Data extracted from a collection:
----------------------------------------

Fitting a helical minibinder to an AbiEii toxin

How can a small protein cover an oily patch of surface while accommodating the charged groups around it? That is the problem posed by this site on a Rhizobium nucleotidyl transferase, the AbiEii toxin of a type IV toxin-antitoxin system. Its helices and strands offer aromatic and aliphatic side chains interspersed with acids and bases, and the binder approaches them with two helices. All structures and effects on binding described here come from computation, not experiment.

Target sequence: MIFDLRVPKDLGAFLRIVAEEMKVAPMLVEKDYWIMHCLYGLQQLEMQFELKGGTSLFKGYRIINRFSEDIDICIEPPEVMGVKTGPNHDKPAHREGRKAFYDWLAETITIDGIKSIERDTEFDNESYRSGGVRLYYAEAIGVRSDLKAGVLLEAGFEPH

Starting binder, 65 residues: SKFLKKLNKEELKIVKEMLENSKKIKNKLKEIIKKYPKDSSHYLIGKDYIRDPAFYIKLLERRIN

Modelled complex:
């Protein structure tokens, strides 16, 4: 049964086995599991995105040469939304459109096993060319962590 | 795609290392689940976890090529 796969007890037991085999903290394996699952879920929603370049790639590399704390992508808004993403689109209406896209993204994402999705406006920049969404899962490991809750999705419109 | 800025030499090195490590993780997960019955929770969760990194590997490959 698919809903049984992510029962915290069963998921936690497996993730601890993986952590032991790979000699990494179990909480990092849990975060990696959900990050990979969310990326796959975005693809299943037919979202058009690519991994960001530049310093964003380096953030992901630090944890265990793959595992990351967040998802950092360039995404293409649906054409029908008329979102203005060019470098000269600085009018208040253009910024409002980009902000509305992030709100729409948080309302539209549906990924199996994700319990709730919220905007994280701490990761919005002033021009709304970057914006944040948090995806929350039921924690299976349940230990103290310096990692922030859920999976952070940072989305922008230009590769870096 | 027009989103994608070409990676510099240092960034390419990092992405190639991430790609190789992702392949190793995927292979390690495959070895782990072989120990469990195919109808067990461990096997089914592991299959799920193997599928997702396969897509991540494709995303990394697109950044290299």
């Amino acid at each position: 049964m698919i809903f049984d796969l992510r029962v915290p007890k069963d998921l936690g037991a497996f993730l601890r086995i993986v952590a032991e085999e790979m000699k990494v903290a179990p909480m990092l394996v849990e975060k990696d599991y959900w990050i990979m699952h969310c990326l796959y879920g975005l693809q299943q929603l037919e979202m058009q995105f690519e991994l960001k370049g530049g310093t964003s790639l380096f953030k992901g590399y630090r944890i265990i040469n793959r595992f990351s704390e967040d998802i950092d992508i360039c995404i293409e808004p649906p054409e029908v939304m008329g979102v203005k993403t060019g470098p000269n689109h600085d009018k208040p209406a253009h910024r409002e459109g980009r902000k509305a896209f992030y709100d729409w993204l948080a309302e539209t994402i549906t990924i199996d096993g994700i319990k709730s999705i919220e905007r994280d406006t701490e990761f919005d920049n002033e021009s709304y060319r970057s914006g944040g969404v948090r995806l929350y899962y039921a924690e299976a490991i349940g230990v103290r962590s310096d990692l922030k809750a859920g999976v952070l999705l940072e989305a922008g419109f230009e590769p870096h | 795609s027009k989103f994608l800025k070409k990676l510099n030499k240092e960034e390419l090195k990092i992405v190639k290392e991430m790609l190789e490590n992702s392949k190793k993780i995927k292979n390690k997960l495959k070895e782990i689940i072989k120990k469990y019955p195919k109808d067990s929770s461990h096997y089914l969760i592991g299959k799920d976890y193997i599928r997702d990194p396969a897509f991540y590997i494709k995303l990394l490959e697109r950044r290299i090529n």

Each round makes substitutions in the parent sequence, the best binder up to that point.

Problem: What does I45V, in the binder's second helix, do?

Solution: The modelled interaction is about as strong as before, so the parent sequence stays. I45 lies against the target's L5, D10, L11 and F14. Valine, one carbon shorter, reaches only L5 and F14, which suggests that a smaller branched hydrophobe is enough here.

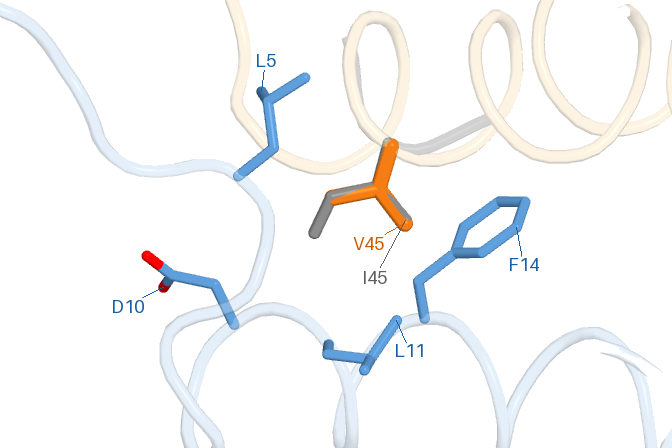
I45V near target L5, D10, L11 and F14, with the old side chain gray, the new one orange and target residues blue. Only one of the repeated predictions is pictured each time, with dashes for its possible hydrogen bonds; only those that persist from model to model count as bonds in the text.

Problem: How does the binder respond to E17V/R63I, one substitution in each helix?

----------------------------------------

The preceding entries should be duplicated word for word; no picture belongs in the copy.

> Written answer
Fitting a helical minibinder to an AbiEii toxin

How can a small protein cover an oily patch of surface while accommodating the charged groups around it? That is the problem posed by this site on a Rhizobium nucleotidyl transferase, the AbiEii toxin of a type IV toxin-antitoxin system. Its helices and strands offer aromatic and aliphatic side chains interspersed with acids and bases, and the binder approaches them with two helices. All structures and effects on binding described here come from computation, not experiment.

Target sequence: MIFDLRVPKDLGAFLRIVAEEMKVAPMLVEKDYWIMHCLYGLQQLEMQFELKGGTSLFKGYRIINRFSEDIDICIEPPEVMGVKTGPNHDKPAHREGRKAFYDWLAETITIDGIKSIERDTEFDNESYRSGGVRLYYAEAIGVRSDLKAGVLLEAGFEPH

Starting binder, 65 residues: SKFLKKLNKEELKIVKEMLENSKKIKNKLKEIIKKYPKDSSHYLIGKDYIRDPAFYIKLLERRIN

Modelled complex:
């Protein structure tokens, strides 16, 4: 049964086995599991995105040469939304459109096993060319962590 | 795609290392689940976890090529 796969007890037991085999903290394996699952879920929603370049790639590399704390992508808004993403689109209406896209993204994402999705406006920049969404899962490991809750999705419109 | 800025030499090195490590993780997960019955929770969760990194590997490959 698919809903049984992510029962915290069963998921936690497996993730601890993986952590032991790979000699990494179990909480990092849990975060990696959900990050990979969310990326796959975005693809299943037919979202058009690519991994960001530049310093964003380096953030992901630090944890265990793959595992990351967040998802950092360039995404293409649906054409029908008329979102203005060019470098000269600085009018208040253009910024409002980009902000509305992030709100729409948080309302539209549906990924199996994700319990709730919220905007994280701490990761919005002033021009709304970057914006944040948090995806929350039921924690299976349940230990103290310096990692922030859920999976952070940072989305922008230009590769870096 | 027009989103994608070409990676510099240092960034390419990092992405190639991430790609190789992702392949190793995927292979390690495959070895782990072989120990469990195919109808067990461990096997089914592991299959799920193997599928997702396969897509991540494709995303990394697109950044290299």
């Amino acid at each position: 049964m698919i809903f049984d796969l992510r029962v915290p007890k069963d998921l936690g037991a497996f993730l601890r086995i993986v952590a032991e085999e790979m000699k990494v903290a179990p909480m990092l394996v849990e975060k990696d599991y959900w990050i990979m699952h969310c990326l796959y879920g975005l693809q299943q929603l037919e979202m058009q995105f690519e991994l960001k370049g530049g310093t964003s790639l380096f953030k992901g590399y630090r944890i265990i040469n793959r595992f990351s704390e967040d998802i950092d992508i360039c995404i293409e808004p649906p054409e029908v939304m008329g979102v203005k993403t060019g470098p000269n689109h600085d009018k208040p209406a253009h910024r409002e459109g980009r902000k509305a896209f992030y709100d729409w993204l948080a309302e539209t994402i549906t990924i199996d096993g994700i319990k709730s999705i919220e905007r994280d406006t701490e990761f919005d920049n002033e021009s709304y060319r970057s914006g944040g969404v948090r995806l929350y899962y039921a924690e299976a490991i349940g230990v103290r962590s310096d990692l922030k809750a859920g999976v952070l999705l940072e989305a922008g419109f230009e590769p870096h | 795609s027009k989103f994608l800025k070409k990676l510099n030499k240092e960034e390419l090195k990092i992405v190639k290392e991430m790609l190789e490590n992702s392949k190793k993780i995927k292979n390690k997960l495959k070895e782990i689940i072989k120990k469990y019955p195919k109808d067990s929770s461990h096997y089914l969760i592991g299959k799920d976890y193997i599928r997702d990194p396969a897509f991540y590997i494709k995303l990394l490959e697109r950044r290299i090529n």

Each round makes substitutions in the parent sequence, the best binder up to that point.

Problem: What does I45V, in the binder's second helix, do?

Solution: The modelled interaction is about as strong as before, so the parent sequence stays. I45 lies against the target's L5, D10, L11 and F14. Valine, one carbon shorter, reaches only L5 and F14, which suggests that a smaller branched hydrophobe is enough here.

I45V near target L5, D10, L11 and F14, with the old side chain gray, the new one orange and target residues blue. Only one of the repeated predictions is pictured each time, with dashes for its possible hydrogen bonds; only those that persist from model to model count as bonds in the text.

Problem: How does the binder respond to E17V/R63I, one substitution in each helix?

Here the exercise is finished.